LS: Each stone has its personal story. This one was totally different from the 93-carat cabochon you talked about. However sure, every gem requires its personal distinctive strategy.
PK: What’s your private philosophy in terms of sporting jewelry? I comply with you on Instagram and also you at all times put on it with such joyful abandon.
LS: I like taking part in with totally different collections—Tubogas, chains, colored gems. I’m at all times in one thing vibrant. I don’t wish to take issues too severely; jewelry needs to be playful and produce pleasure. Mixing and matching permits your character to shine by means of in a singular manner.
PK: Do you are taking the identical strategy with excessive jewelry?
LS: Sure, it’s the identical. I like sporting massive, stunning necklaces—however once I do, I maintain the earrings easy, even when their color doesn’t match the necklace!
PK: You typically cite India as one among your biggest sources of gem stones and inspiration. What retains drawing you again?

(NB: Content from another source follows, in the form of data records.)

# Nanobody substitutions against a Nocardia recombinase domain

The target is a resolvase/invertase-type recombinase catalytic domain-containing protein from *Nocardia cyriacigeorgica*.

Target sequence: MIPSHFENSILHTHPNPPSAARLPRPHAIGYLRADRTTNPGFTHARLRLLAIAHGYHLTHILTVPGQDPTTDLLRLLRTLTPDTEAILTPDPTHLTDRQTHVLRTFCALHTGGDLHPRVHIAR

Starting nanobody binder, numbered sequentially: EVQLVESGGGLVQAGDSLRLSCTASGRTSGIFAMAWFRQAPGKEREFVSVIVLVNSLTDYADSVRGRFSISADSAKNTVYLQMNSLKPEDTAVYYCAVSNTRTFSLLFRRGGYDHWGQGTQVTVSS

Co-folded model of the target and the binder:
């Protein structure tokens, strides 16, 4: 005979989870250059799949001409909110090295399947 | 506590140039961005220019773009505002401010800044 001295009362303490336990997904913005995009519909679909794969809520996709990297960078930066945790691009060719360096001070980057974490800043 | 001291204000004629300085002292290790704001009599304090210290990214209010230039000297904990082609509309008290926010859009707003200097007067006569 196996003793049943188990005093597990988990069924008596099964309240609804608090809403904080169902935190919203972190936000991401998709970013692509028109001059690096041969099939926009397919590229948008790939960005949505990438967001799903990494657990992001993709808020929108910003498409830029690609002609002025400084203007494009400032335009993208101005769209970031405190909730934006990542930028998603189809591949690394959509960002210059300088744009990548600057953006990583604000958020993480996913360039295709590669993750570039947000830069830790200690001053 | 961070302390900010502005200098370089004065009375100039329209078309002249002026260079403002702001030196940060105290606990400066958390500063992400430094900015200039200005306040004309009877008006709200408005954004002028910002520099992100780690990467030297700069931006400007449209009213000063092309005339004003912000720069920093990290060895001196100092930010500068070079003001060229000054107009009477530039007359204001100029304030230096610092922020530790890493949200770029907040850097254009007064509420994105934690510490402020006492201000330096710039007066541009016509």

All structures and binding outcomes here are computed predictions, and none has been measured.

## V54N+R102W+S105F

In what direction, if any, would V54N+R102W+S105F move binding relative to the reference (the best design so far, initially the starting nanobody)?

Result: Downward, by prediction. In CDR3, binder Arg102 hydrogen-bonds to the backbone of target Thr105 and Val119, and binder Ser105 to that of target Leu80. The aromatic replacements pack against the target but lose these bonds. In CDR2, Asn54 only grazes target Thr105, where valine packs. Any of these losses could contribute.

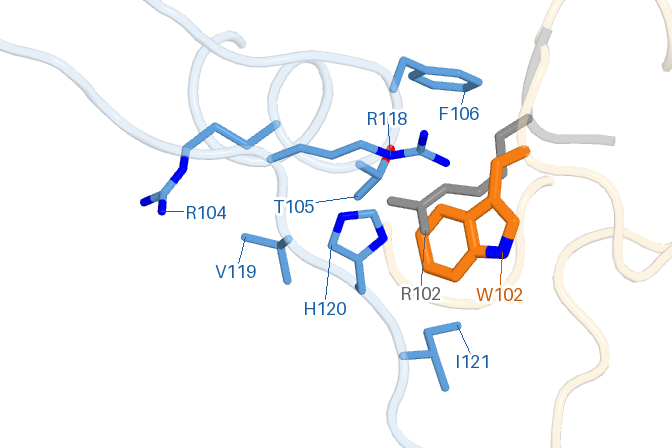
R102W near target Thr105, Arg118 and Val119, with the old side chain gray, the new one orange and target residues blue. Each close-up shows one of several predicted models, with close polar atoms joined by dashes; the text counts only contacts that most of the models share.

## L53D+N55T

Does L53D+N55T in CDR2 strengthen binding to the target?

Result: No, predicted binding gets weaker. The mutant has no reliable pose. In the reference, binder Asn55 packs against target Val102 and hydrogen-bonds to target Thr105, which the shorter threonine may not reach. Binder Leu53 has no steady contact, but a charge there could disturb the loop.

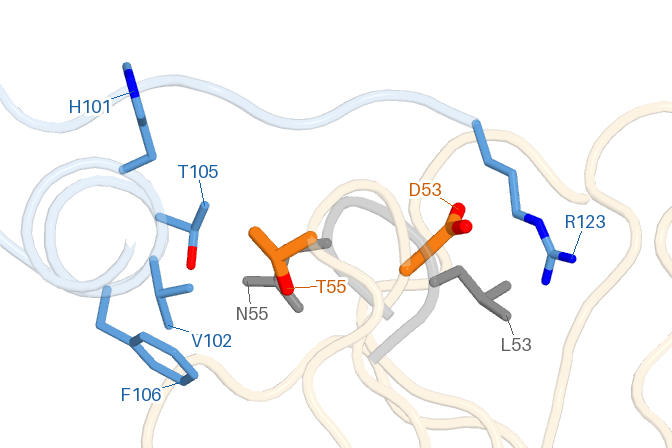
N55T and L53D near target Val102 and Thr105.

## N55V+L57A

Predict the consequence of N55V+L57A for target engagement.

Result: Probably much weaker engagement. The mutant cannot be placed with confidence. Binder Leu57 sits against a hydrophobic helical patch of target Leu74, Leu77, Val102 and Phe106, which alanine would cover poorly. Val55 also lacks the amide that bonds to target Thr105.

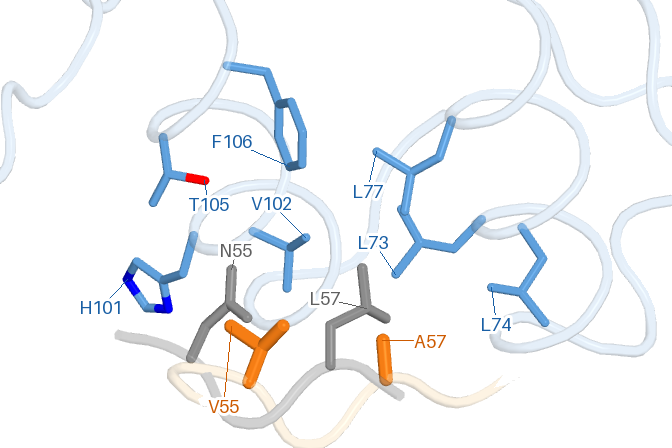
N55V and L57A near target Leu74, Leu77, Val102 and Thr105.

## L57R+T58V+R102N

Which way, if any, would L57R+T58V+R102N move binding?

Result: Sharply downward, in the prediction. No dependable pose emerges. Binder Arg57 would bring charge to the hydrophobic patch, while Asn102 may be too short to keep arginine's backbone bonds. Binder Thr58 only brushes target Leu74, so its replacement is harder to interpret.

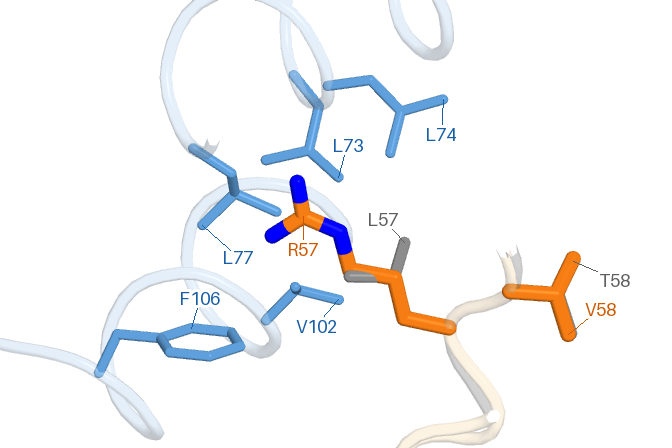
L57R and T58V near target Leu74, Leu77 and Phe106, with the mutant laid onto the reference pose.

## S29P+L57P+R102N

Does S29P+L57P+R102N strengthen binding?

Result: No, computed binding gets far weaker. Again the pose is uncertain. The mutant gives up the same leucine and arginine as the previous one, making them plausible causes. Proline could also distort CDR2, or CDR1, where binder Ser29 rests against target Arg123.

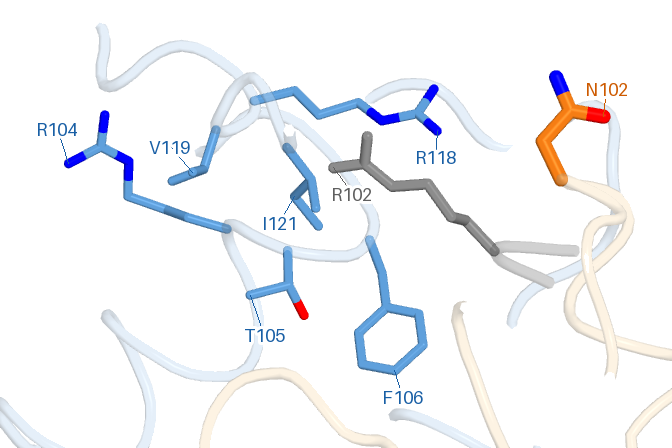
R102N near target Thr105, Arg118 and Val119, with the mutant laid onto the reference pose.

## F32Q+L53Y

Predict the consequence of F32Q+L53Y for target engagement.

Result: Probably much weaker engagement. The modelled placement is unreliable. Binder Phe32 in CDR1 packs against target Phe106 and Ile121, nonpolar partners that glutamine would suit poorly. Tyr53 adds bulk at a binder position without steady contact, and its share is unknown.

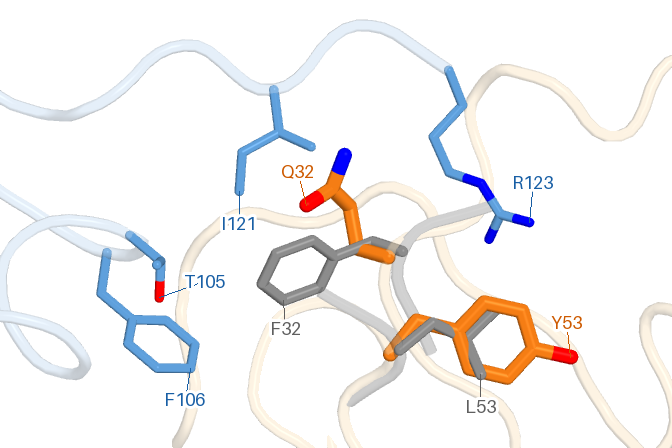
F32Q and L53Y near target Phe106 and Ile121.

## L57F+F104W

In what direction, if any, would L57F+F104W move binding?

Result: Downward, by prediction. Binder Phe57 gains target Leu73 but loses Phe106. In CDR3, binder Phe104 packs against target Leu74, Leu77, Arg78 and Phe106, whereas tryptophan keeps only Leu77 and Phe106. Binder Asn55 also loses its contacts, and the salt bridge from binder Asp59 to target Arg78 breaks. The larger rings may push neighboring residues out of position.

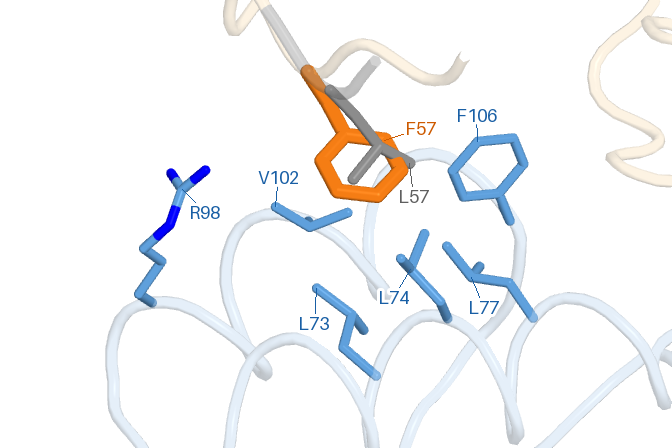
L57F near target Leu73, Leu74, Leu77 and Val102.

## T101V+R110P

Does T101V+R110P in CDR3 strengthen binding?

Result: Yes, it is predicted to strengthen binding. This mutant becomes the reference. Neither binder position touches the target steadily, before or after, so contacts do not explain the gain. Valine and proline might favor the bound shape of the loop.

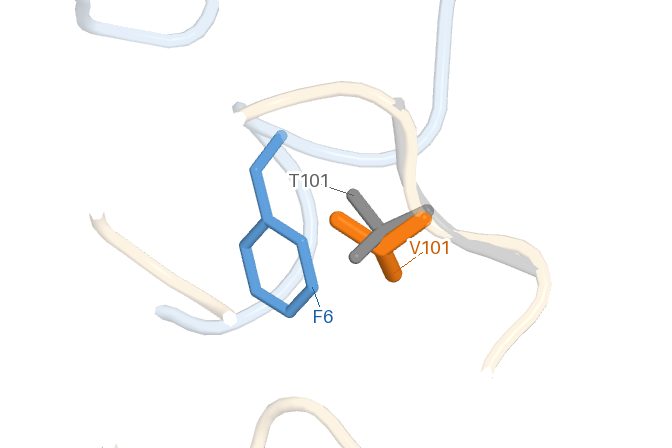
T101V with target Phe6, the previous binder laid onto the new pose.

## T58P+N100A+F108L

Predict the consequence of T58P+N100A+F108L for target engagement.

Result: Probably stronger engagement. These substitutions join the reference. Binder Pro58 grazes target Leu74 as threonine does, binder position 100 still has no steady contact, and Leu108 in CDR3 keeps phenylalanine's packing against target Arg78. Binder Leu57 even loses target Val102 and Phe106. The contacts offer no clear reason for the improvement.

LS: India is a vital nation for me. I began travelling there greater than 40 years in the past. It’s not nearly inspiration—it’s additionally top-of-the-line gemstone markets on this planet. The slicing traditions are distinctive, and we collaborate carefully with cutters and tough stone sellers there. I grew up with that custom, and now we proceed to work carefully with them. It’s a long-standing, significant relationship.

PK: You’ve labored with so many gem stones over time. Are there any dream stones you’ve but to work with?
LS: My dream is to discover a ruby—a vibrant, emerald-cut ruby over 10 carats. That may be unimaginable.
PK: And at last, within the spirit of Polychroma and its Gallery of Wonders, what nonetheless brings you marvel?
LS: So many issues deliver me marvel—from jewels to nature to individuals. I’m a really curious individual and I like life. I discover marvel in seeing issues from totally different angles and views—I attempt to discover magnificence within the easiest of issues. It’s actually about our perspective: I like to take pleasure in life and see magnificence all over the place.
This interview has been edited and condensed for readability.
This text was first seen on Grace Singapore.